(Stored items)
+===+
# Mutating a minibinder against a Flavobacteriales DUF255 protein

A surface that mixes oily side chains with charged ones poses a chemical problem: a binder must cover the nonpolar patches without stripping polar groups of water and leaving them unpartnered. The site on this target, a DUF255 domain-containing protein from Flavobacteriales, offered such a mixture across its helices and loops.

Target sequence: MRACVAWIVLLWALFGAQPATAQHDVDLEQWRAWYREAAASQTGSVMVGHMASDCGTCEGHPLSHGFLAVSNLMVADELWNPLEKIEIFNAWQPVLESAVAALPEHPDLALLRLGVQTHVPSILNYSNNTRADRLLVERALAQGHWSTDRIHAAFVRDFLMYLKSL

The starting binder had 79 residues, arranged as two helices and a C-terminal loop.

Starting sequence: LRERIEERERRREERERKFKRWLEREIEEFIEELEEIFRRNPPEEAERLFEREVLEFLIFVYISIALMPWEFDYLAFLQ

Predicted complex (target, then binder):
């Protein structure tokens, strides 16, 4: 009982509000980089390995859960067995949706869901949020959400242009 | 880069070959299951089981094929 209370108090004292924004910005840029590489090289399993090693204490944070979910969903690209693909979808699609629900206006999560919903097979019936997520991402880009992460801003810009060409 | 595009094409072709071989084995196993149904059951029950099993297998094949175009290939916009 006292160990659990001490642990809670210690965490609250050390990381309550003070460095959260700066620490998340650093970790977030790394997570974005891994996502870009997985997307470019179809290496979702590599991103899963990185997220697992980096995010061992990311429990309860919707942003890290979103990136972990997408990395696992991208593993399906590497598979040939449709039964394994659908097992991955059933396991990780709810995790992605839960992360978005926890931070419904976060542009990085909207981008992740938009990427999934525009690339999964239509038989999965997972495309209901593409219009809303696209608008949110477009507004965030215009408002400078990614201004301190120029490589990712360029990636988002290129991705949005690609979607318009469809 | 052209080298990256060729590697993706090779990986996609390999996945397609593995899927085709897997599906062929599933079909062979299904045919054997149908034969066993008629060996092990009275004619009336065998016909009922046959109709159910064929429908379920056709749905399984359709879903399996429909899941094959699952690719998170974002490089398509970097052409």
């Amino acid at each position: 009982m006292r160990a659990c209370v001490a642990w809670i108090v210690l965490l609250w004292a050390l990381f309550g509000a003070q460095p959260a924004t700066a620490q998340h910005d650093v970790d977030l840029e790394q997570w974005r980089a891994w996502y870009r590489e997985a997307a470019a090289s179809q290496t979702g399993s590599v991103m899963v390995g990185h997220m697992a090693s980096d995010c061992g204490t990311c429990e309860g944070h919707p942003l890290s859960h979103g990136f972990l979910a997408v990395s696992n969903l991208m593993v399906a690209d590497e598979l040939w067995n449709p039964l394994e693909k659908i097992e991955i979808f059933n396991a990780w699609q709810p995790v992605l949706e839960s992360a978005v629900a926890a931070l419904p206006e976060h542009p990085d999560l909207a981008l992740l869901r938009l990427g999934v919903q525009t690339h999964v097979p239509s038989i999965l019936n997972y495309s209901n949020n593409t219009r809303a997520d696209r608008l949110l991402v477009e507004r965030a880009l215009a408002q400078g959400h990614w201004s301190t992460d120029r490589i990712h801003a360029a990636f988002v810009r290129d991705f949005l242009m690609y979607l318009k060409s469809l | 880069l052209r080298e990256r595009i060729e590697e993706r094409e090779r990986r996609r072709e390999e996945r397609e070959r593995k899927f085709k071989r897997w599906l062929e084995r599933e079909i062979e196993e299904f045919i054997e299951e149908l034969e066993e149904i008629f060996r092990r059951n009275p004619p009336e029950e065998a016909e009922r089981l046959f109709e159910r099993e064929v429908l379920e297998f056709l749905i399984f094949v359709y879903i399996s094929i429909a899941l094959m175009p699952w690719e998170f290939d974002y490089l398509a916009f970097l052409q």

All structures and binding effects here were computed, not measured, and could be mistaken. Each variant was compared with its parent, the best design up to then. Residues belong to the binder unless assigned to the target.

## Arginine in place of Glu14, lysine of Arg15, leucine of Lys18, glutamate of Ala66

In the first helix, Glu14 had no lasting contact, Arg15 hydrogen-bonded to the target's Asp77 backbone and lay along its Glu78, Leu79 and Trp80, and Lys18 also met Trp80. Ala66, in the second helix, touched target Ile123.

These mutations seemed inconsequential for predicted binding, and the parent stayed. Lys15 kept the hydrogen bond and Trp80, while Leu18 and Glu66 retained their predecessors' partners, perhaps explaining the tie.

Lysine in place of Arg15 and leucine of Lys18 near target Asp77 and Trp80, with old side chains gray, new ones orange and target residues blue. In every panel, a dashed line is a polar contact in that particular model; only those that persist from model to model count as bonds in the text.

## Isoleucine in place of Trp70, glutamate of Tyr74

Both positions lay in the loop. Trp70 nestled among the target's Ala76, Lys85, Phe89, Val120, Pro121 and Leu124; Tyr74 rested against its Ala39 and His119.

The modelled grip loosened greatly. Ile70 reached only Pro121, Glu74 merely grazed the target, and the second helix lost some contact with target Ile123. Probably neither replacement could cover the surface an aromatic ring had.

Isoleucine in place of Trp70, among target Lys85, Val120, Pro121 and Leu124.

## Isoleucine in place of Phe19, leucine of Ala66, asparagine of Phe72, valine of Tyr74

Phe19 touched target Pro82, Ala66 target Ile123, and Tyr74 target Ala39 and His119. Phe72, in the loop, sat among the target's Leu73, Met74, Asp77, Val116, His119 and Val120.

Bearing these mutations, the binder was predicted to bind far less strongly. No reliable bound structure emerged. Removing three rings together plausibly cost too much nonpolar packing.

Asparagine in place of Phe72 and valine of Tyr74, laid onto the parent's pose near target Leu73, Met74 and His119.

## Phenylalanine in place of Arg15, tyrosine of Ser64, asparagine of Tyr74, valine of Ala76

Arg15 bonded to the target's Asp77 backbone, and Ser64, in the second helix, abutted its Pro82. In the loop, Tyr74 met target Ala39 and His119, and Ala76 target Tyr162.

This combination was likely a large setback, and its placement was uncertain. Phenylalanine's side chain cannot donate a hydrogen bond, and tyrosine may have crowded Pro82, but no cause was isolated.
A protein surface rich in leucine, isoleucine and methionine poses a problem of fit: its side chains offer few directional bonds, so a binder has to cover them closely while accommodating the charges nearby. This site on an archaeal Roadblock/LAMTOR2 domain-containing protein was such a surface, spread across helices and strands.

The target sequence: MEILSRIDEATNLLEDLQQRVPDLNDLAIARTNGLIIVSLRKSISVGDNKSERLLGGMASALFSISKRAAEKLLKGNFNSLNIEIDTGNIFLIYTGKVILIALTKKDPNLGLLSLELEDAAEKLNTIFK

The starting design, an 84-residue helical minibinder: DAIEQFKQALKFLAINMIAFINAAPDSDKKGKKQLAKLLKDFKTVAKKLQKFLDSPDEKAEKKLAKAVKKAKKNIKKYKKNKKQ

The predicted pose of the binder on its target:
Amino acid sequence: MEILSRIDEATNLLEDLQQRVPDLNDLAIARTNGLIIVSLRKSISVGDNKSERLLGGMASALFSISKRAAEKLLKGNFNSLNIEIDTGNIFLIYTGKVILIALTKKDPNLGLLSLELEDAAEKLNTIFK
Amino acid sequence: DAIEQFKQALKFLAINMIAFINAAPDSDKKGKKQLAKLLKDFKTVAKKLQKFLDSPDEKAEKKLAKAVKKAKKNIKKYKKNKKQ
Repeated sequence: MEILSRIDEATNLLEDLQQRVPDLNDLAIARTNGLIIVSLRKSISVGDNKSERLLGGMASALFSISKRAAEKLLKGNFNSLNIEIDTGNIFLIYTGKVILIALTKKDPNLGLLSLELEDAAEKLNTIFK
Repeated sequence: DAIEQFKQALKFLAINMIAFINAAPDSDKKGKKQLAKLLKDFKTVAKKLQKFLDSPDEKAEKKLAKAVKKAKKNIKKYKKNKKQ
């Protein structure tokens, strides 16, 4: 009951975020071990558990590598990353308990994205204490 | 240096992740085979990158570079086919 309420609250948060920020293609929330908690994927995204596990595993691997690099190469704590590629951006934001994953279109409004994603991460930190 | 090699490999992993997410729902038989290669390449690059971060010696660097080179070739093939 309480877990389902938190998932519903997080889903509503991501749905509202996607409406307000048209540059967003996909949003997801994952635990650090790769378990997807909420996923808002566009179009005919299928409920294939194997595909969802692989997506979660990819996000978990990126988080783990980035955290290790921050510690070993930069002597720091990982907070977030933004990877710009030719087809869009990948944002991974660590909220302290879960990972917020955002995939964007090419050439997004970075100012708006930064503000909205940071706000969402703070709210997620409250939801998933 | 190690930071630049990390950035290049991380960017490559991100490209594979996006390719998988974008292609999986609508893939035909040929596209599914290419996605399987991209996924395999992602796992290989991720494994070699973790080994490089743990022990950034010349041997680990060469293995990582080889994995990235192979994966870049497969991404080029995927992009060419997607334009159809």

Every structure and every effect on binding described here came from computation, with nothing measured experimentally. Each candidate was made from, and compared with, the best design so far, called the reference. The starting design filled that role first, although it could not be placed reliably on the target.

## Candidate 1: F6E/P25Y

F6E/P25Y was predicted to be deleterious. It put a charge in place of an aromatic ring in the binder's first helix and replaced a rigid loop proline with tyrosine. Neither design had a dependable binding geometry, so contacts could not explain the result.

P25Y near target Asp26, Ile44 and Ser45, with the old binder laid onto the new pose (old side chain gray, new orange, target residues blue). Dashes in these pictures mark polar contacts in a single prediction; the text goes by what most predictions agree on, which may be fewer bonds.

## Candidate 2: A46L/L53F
+===+
▸ **Problem to solve**:
Repeat the records above line by line, from the first line through the line that contains "A surface that".

▸ **Response**:
# Mutating a minibinder against a Flavobacteriales DUF255 protein

A surface that mixes oily side chains with charged ones poses a chemical problem: a binder must cover the nonpolar patches without stripping polar groups of water and leaving them unpartnered. The site on this target, a DUF255 domain-containing protein from Flavobacteriales, offered such a mixture across its helices and loops.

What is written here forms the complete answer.